Por longo tempo, os povos indígenas foram representados na literatura com uma perspectiva colonizadora e estereotipada, destacando atributos folclóricos e frequentemente mencionados em terceira pessoa, como se não possuíssem sua própria voz. Um exemplo emblemático é Iracema, do renomado autor José de Alencar, obra literária do romantismo brasileiro que ilustra essa abordagem.
Além disso, é essencial reconhecer a importância de valorizar as narrativas indígenas e dar espaço para que os próprios autores e poetas indígenas compartilhem suas vivências e visões de mundo. Dessa forma, é possível desconstruir estereótipos e promover uma representação mais autêntica e respeitosa da diversidade cultural presente em nosso país.
Resistência e Poesia: A Voz dos Autores Indígenas
Silenciada por um longo período, as vozes dos povos indígenas sempre demonstraram resistência. ‘Tem gente que diz que temos que dar voz aos indígenas. Mas nós já temos muita voz, desde muito antes de 1500. Ela agora só precisa ser potencializada para além desses lugares’, defendeu a poeta, professora e editora Sony Ferseck, do povo Makuxi. Mesmo que nossa língua seja proibida, a gente vai continuar resistindo através de outras línguas ou linguagens, sempre reforçou. Em uma mesa promovida pelo Sesc-Senac na oitava edição da Festa Literária Internacional do Pelourinho (Flipelô), em Salvador, Sony Ferseck e Edson Kayapó discutiram as literaturas indígenas e as poéticas de pertencimento, mostrando que a visão romantizada sobre os indígenas sempre foi parte de uma política colonialista e de extermínio dessas populações.

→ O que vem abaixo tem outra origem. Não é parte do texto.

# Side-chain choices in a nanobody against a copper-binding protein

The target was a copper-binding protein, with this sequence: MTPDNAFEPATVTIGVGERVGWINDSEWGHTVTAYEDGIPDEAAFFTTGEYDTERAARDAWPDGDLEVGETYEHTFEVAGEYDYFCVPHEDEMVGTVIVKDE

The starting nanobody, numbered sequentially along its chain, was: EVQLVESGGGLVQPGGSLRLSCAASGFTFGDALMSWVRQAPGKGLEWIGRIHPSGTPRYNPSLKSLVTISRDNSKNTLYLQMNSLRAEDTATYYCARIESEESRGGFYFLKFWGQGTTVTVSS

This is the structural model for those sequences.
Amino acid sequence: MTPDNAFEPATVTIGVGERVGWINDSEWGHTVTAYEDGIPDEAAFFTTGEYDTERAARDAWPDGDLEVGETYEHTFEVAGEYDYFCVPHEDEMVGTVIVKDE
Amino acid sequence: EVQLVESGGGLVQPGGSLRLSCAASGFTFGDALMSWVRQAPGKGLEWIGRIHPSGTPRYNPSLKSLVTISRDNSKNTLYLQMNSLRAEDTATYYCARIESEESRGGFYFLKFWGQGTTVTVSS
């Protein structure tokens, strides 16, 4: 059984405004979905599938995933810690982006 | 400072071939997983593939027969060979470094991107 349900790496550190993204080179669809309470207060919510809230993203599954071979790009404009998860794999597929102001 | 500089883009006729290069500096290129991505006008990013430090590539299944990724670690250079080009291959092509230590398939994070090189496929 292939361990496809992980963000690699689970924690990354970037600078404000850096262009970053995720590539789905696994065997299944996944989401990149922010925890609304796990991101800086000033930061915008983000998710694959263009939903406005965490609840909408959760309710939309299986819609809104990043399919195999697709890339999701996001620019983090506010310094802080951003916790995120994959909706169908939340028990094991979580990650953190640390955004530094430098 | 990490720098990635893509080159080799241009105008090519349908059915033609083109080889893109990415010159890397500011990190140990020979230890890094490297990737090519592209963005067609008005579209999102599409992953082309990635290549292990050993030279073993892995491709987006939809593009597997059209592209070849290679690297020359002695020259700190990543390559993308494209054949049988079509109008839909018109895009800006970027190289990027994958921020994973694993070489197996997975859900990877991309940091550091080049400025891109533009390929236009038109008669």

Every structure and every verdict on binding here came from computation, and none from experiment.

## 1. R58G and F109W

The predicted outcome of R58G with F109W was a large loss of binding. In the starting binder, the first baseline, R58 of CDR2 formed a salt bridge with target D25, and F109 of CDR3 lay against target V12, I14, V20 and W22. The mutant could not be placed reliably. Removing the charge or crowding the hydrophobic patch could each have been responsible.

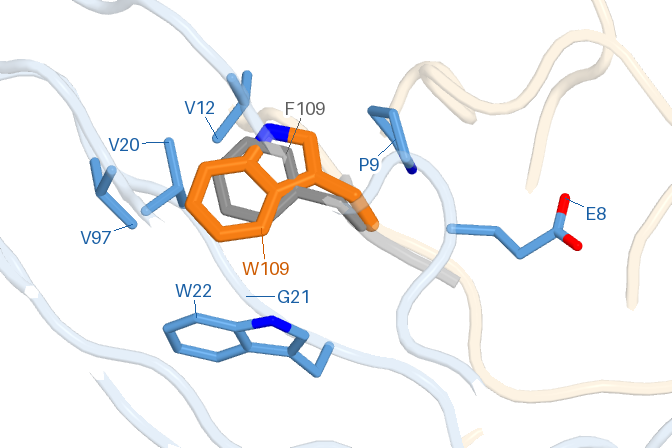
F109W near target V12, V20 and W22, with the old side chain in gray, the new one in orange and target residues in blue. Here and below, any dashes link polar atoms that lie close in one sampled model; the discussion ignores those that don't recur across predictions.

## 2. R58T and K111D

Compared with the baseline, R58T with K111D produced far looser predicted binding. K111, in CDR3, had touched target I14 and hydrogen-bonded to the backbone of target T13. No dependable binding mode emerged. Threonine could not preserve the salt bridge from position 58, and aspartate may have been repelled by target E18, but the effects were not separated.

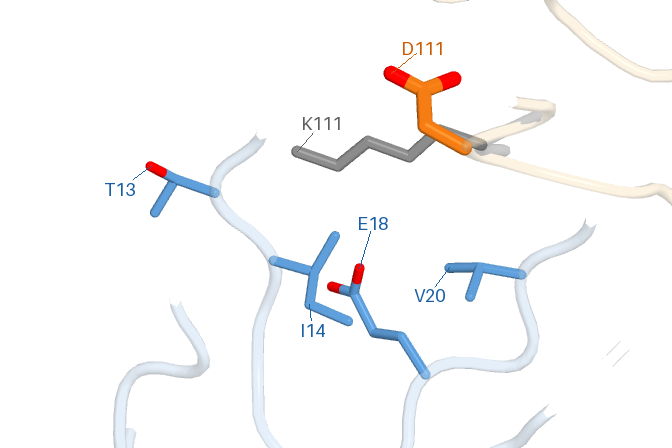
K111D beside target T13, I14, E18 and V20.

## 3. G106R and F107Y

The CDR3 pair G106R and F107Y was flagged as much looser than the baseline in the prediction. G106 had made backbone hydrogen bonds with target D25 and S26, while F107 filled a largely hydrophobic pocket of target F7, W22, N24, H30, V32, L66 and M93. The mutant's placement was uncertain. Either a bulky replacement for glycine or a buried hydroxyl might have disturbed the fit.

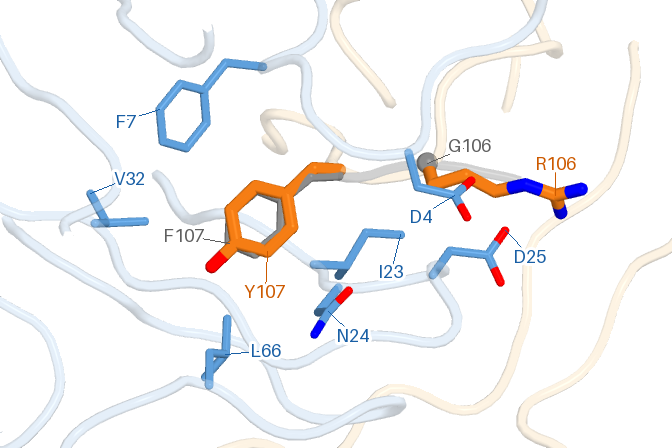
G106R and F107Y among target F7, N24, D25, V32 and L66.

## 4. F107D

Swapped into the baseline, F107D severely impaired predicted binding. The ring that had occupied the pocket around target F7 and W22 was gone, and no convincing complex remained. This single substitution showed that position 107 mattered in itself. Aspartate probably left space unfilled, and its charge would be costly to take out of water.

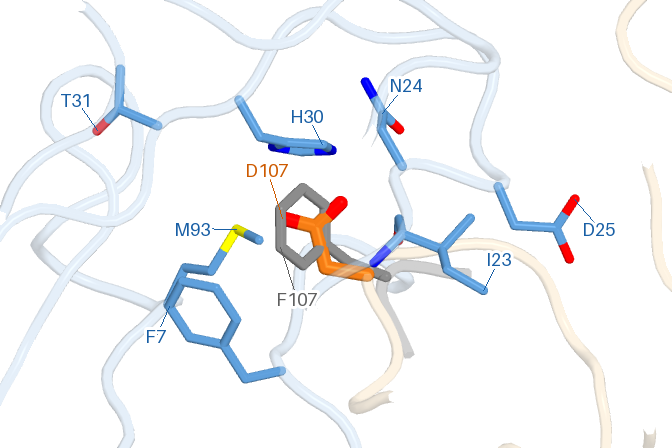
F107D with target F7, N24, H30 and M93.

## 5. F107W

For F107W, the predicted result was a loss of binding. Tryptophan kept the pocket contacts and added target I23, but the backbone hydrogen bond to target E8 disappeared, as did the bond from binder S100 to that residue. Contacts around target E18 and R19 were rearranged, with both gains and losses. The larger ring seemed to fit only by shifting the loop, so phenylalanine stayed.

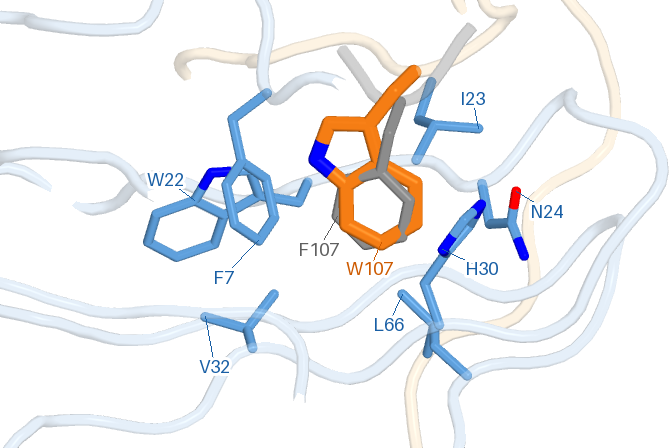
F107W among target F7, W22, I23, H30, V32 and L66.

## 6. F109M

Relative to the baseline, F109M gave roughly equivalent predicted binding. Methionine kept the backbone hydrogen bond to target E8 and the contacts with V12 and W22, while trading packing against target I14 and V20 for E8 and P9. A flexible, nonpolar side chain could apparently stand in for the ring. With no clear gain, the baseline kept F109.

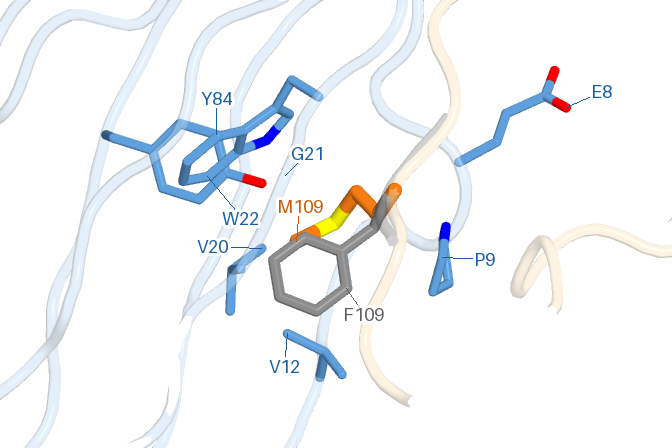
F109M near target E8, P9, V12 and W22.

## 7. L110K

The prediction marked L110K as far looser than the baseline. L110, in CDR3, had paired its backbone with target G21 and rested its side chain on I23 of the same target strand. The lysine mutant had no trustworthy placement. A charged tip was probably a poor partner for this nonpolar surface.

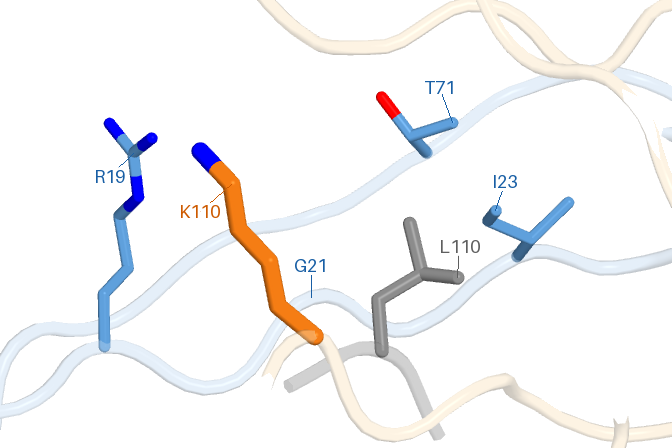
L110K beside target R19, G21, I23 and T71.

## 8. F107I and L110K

Desconstruindo a Visão Estereotipada dos Poetas Indígenas
‘José de Alencar fez um absoluto desserviço para os povos indígenas à medida que nos apresentou como pessoas dóceis ou domesticadas, sem qualquer resistência contra a força colonizadora’, disse o professor, pesquisador, ativista e escritor indígena Edson Kayapó. ‘O indígena de José de Alencar é uma pessoa que ama de paixão a violência colonizadora e, no final da narrativa, vemos a morte das personagens indígenas, como também morreu Moema na pintura de Victor Meirelles. Disseram que os indígenas seriam extintos por não conseguirem acompanhar o progresso nacional e que o último indígena viveria até os anos 2000. Mas nós somos, como já falou Raul Seixas, a ‘mosca na sopa’ dessas profecias falidas e desse projeto’, acrescentou. De acordo com Kayapó, os escritores indígenas não são apenas a mosca na sopa cantada nos versos de Raul Seixas. Eles são também os porta-vozes dessas memórias que foram silenciadas. ‘Tenho pensado que nós, escritores indígenas, somos, de algum modo, porta-vozes de ancestralidades e de histórias e de memórias silenciadas pela sociedade brasileira e pelo Estado brasileiro’, afirmou. ‘Utilizo a própria palavra cristã para dizer que nós somos meio que discípulos das nossas ancestralidades. Nós estamos fazendo um trabalho que é trazer para a sociedade brasileira as histórias e memórias que são coletivas, histórias de ancestralidade que estão silenciadas na sociedade, nas universidades e nas escolas’.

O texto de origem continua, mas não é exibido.